Most of the physics i would say is about the player, you can say all day a head heavy racket gets more power than head light but it depends. Assuming you hit the sweet spot then Head Light (less head mass) needs a fast swing and head heavy (more head mass) doesn't need to be as fast.

So you would think connecting with less mass you need more power. Its not a case of the connection more getting the racket to that connection. If its mass it at the head the that will create more drag. So in reality you need a faster swing to connect that mass.

This is why i use head heavy rackets, i can feel the drag but i swing head light rackets stupidly fast that i can't adjust and miss the birdie.

So overall yes more mass equals more power on connection but its like finding terminal velocity, you need to add drag into the equation. You can throw a pebble faster than you can a rock, you need more energy in the throw to throw the rock as fast.

 

These tests will lead you to nowhere. Using your criteria one can have a very stiff racquet with "jelly-like" materials of low quality carbon. Stiffness of the shaft is utterly useless on a frame that will distort from power shots. The frame is the heart of a racquet, its shaft can be designed to be from flexible to very stiff to suit individual timing and preferred flex or bend point.

 

What i am getting at is the amount of variables involved in this. Ok lets move onto the next one, materials and technology. Lets assume all these rackets are made with this the same.

The you would need a stupid amount of rackets to test the different combos of materials and technology.

 

No, not really. Japanese OEM manufacturers use a typically Japanese method which is simple but quite revealing. You can see some of these Japanese QC inspectors in only the very large racquet plants in China, testing each racquet individually at relatively high speed.
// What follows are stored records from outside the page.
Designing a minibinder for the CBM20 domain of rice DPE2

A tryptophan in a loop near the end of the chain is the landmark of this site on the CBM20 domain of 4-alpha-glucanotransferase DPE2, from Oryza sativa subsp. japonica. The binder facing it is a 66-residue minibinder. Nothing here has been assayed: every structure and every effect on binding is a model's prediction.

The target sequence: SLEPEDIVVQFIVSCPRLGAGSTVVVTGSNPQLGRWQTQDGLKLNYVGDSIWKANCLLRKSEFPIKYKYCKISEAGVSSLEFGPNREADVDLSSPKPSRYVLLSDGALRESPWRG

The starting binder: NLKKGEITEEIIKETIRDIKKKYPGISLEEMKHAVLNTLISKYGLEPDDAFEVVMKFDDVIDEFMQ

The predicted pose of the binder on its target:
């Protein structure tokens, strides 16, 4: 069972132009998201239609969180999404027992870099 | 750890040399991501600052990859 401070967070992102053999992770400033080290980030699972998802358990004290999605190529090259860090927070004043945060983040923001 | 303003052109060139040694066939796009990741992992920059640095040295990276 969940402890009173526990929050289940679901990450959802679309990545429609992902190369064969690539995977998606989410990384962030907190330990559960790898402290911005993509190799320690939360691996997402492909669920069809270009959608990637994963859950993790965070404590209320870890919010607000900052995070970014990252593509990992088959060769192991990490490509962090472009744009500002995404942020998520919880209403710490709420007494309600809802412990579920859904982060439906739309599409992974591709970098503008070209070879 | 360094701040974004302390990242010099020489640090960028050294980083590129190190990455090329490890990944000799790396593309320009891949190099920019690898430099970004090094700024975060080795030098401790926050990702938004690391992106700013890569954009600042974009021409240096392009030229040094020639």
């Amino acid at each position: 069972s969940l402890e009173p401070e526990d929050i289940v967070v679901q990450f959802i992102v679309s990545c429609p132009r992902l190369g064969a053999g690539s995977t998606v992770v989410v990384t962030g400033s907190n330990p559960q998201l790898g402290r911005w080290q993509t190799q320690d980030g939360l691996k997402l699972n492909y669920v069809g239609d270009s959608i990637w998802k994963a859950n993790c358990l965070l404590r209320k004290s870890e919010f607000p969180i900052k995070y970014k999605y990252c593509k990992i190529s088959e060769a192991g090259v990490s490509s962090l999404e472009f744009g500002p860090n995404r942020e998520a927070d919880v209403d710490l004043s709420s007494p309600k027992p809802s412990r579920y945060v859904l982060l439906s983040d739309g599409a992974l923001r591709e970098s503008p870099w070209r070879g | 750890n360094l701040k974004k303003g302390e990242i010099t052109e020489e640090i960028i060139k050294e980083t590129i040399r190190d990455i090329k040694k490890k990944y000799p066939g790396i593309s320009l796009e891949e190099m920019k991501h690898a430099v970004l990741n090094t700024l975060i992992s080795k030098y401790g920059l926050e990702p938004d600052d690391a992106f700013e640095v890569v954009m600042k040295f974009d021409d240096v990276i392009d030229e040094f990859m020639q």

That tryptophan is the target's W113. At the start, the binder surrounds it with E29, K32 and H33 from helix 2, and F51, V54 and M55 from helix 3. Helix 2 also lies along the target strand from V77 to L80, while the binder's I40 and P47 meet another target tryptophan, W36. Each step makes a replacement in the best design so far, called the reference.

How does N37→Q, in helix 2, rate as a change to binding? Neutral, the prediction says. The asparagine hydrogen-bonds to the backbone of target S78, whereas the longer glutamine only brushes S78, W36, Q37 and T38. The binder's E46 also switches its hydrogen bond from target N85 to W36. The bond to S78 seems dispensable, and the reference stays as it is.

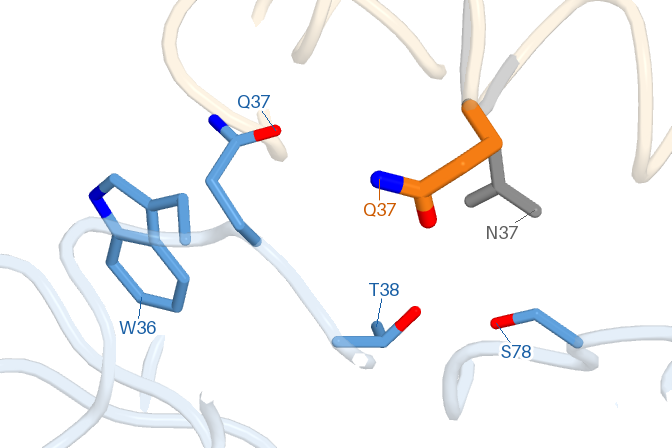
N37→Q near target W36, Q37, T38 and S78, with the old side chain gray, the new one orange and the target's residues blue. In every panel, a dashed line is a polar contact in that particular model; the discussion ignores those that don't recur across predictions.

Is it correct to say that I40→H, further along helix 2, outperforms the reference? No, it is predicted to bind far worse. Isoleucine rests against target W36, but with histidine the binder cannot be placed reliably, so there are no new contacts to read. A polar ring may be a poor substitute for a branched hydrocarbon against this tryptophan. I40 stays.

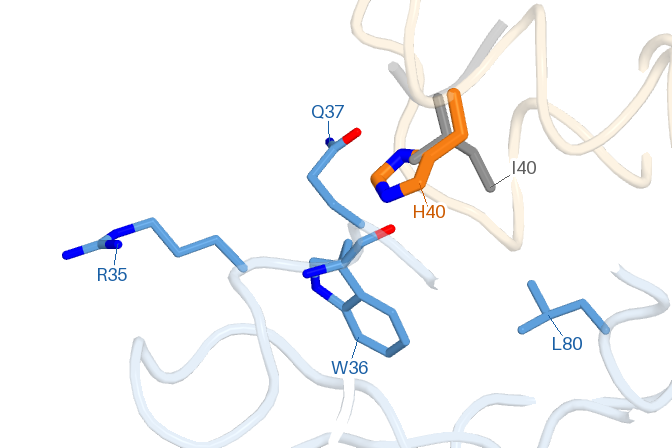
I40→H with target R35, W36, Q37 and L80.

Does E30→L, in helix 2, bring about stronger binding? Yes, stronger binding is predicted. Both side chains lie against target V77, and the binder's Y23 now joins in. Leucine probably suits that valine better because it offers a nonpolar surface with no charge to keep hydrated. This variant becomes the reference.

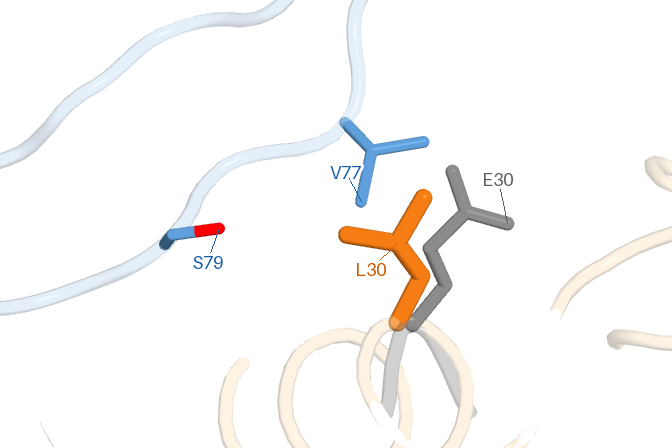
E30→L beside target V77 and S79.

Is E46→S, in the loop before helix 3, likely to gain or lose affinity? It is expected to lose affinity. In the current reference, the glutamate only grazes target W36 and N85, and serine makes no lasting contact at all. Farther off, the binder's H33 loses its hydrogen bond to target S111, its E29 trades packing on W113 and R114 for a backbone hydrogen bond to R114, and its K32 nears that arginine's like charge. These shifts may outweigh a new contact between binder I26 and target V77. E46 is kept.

But this Japanese method only tests for precision manufacturing, not for youngs modulus under load.
I use a 4-step protocol, including the one used by the Japs.

 

What i mean is for someone to just go out and scientifically test how to get the most power there is too much to go through compared with what the QC inspectors and experts working for these companies already know about racket technology.

 

But this is very useful when your friends go into a sports store and want to buy a racquet model that is really great and not end up with one that is very stiff but of poor materials.